Non-Sensex stocks lose interest

Chennai March 29 The 12-per cent fall in the Sensex between February 9 and March 28, was accompanied by a shift in the centre of gravity between Sensex stocks and non-Sensex stocks; a relative shift of investor interest towards the former..

Sensex counters saw a turnover of Rs 79,000 crore in January, 41 per cent of the total turnover of Rs 1,90,000 crore in the 500 S&P CNX stocks, in which Sensex stocks, too, are included.

This was below the corresponding figure of 47 per cent registered in 2006.

But in February, the figure rose a notch above the 2006 level, to 48 per cent.

Cumulative turnover in the 30 Sensex stocks in March (up to March 28) was 63 per cent of total CNX 500 turnover.
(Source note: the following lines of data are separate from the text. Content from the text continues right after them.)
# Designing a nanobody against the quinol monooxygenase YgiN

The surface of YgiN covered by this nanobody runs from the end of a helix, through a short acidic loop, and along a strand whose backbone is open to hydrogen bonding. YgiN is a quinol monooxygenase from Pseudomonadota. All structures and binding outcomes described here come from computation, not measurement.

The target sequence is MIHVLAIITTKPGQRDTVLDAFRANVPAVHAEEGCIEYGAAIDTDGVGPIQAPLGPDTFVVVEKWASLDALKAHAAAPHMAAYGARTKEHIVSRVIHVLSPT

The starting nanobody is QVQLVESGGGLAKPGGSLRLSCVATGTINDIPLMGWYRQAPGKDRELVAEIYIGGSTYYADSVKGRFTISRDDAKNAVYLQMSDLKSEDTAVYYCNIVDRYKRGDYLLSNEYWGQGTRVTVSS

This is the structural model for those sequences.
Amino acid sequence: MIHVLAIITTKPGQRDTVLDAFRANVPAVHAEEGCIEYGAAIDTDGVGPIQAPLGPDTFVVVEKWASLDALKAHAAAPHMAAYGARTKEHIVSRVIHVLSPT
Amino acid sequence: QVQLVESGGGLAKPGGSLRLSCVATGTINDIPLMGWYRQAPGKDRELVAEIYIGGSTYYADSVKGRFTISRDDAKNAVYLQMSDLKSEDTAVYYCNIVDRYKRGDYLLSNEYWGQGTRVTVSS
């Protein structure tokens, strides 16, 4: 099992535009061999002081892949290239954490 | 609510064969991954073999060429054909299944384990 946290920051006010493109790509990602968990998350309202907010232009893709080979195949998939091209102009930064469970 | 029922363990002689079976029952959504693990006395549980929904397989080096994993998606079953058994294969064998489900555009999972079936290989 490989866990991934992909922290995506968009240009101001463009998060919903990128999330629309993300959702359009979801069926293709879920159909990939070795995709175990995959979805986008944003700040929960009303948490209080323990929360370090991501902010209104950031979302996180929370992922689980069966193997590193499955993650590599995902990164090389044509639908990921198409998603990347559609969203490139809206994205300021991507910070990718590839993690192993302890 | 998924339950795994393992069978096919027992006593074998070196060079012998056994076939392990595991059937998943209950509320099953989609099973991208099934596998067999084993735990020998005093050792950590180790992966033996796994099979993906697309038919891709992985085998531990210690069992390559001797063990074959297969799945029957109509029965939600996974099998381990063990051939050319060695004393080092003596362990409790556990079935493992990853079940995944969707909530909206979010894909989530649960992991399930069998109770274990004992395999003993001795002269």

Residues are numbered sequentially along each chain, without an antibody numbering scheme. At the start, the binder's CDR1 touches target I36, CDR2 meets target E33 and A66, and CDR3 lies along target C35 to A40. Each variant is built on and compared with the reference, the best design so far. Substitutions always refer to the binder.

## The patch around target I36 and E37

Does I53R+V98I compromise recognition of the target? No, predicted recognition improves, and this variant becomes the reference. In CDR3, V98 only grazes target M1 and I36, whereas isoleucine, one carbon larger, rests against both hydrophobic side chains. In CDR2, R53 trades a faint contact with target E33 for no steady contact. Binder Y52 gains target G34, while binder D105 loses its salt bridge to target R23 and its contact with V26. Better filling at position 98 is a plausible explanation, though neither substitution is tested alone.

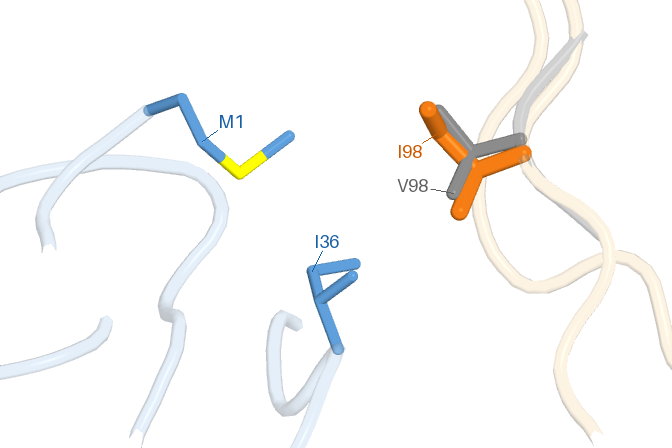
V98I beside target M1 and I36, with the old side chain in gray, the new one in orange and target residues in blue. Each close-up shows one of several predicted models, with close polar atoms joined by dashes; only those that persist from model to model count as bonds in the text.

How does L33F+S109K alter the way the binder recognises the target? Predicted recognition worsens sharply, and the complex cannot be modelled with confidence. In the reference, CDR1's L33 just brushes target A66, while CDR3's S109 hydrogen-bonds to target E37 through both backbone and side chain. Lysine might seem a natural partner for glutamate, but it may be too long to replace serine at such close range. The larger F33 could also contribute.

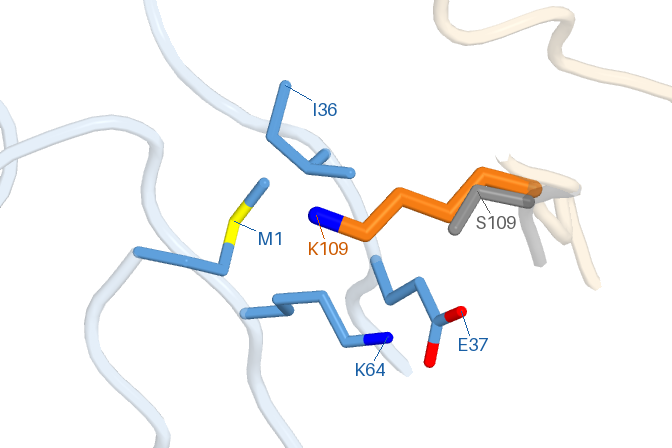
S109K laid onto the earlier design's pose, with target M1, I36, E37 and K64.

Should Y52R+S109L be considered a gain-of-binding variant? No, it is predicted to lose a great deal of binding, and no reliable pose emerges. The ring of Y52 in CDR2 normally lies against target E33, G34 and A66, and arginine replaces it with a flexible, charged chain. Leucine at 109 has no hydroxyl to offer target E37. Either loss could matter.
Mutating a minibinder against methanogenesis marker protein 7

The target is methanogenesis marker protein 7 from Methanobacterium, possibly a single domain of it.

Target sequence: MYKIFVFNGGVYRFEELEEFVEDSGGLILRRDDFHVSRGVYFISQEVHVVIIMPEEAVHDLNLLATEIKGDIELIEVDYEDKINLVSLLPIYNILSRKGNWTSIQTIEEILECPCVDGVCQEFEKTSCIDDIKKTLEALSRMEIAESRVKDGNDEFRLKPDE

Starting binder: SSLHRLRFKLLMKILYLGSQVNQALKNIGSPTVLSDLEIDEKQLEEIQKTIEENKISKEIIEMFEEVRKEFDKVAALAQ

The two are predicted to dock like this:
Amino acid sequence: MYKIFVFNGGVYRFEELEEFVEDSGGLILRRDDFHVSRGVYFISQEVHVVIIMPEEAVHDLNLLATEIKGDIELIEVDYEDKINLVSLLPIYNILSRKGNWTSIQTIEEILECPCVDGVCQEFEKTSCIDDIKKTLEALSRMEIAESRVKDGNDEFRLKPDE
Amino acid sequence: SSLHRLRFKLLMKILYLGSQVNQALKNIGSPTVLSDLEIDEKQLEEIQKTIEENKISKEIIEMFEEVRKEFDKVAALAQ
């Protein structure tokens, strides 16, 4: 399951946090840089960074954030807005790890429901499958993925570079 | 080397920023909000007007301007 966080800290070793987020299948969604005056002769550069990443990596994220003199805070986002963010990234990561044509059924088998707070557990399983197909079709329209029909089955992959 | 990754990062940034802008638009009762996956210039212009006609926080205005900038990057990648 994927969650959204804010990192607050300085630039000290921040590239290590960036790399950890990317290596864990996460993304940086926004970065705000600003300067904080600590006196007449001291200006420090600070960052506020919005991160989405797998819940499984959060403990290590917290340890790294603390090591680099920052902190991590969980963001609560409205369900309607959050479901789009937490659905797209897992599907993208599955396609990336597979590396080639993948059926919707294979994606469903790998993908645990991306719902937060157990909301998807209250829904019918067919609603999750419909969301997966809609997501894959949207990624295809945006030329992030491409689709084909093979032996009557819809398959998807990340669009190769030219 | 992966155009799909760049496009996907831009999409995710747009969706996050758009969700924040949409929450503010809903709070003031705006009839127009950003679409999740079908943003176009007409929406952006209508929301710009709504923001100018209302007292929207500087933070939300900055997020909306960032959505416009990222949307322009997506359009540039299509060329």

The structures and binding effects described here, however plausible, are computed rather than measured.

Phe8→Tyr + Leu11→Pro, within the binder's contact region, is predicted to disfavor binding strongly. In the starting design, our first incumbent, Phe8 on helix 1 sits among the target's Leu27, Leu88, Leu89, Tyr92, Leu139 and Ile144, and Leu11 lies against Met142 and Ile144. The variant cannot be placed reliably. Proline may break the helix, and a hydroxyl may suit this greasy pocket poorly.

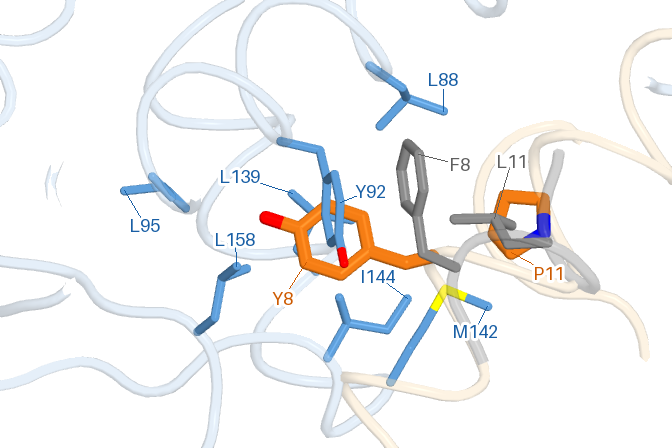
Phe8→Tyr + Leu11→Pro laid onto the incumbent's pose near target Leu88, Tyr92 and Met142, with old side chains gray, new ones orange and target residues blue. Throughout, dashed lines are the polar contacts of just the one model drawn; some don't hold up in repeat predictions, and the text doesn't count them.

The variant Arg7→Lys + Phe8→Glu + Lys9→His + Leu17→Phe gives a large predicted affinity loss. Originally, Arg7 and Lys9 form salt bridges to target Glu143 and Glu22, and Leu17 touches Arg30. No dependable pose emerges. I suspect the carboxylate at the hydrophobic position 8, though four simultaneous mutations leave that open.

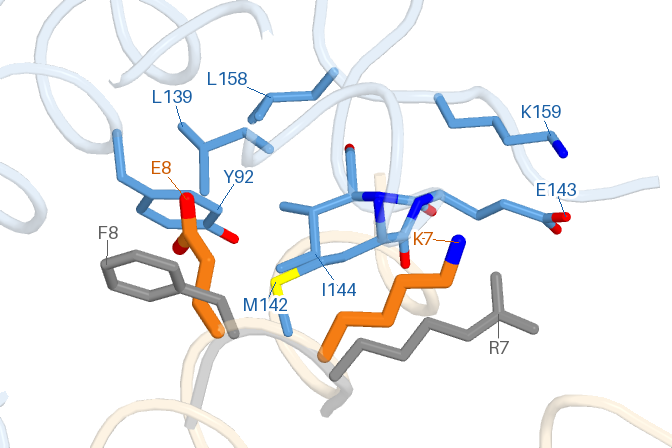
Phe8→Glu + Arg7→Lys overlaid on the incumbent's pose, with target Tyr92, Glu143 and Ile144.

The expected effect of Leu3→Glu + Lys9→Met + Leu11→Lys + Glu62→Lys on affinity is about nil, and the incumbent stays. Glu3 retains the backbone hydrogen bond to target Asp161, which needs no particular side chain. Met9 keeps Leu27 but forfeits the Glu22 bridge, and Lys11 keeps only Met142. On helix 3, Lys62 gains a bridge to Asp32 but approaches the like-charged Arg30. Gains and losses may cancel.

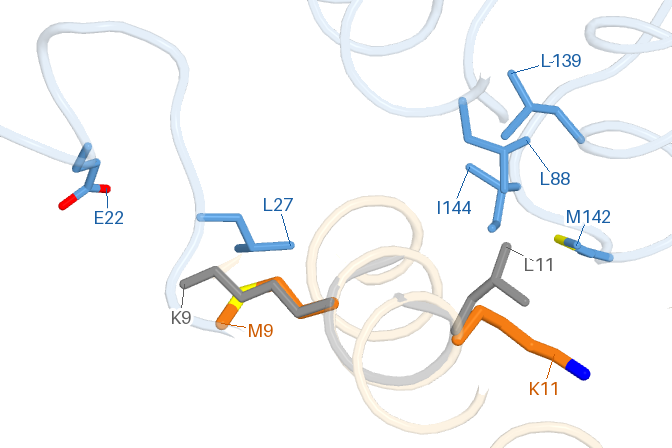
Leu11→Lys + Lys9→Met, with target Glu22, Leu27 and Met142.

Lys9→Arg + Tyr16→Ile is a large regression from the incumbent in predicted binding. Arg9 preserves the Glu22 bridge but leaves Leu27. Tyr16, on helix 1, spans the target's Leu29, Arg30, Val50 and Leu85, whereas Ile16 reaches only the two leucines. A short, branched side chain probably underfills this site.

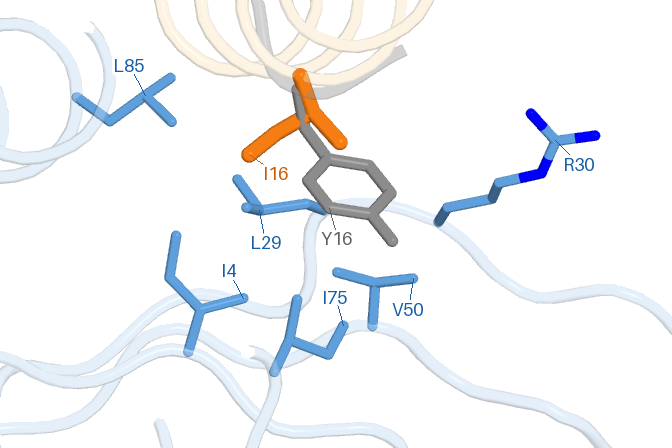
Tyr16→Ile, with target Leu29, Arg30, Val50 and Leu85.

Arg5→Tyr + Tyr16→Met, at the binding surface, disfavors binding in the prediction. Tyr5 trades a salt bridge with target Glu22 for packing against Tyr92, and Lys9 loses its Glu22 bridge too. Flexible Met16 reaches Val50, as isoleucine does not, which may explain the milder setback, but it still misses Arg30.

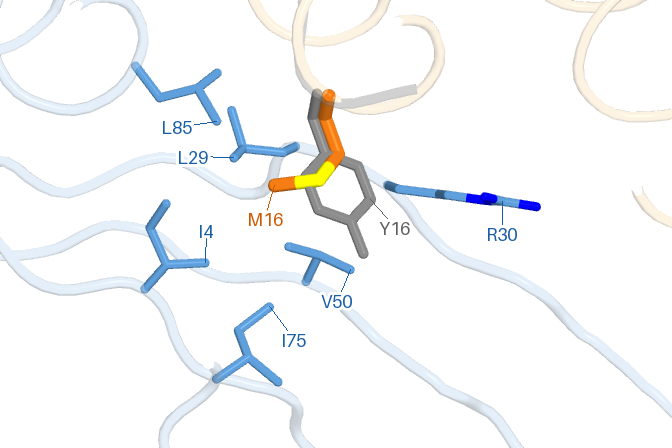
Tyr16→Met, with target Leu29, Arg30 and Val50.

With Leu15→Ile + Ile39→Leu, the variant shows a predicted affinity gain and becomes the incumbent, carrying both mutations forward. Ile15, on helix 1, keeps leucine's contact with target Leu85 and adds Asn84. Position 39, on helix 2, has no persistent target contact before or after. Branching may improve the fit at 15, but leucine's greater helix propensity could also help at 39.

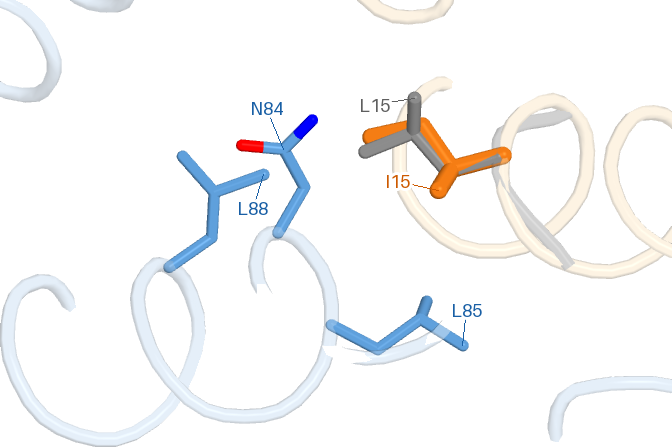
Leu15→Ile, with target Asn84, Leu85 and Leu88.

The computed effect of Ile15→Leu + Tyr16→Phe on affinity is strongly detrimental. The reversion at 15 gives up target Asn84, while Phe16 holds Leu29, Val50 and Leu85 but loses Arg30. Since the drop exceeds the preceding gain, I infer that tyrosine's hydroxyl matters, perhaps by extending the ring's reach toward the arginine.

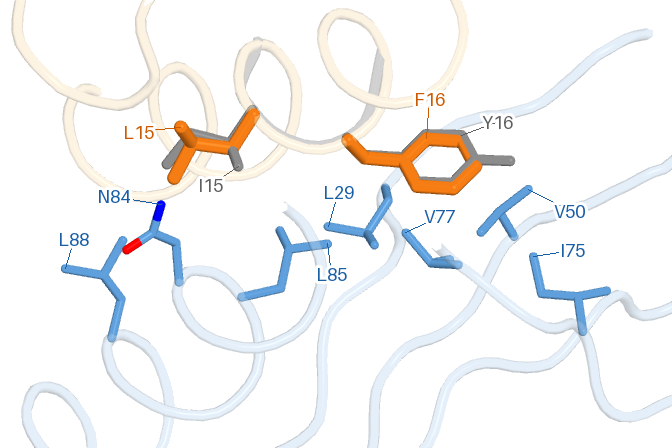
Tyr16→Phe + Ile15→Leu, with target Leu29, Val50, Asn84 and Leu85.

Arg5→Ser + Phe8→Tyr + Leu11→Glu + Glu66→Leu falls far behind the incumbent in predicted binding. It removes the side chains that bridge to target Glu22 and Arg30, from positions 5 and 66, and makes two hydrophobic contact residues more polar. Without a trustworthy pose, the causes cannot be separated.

Turnover for the 30 Sensex stocks was Rs 78,000 crore while the turnover for the remaining 470 stocks combined was only Rs 46,000 crore.

When the Sensex tumbled quite steeply on March 7, 15 and 22, turnover in Sensex stocks was double that for other stocks included in CNX 500, two and a half times as much on March 26, and thrice as much on March 28.

The 10-per cent fall in the CNX 500 between February 9 and March 28 was accompanied by a 35-per cent drop in turnover; March turnover was Rs 64,000 crore below January. The Sensex fell 12 per cent. But turnover hardly dropped at all. It was Rs 79,000 crore in January, and Rs 78,000 crore in March.

Why were Sensex stocks able to do brisk business, while turnover in non-Sensex stocks fell so sharply?

According to the logic of demand and supply, it is natural for people to want to buy more now, when prices are falling. But why are people selling? Perhaps the best answer was given by Lord Keynes, the only Nobel Laureate in Economics, ever, to make a fortune on the stock market. He made his money, he said, by studying the track record of investors, not the track record of the stocks they invested in.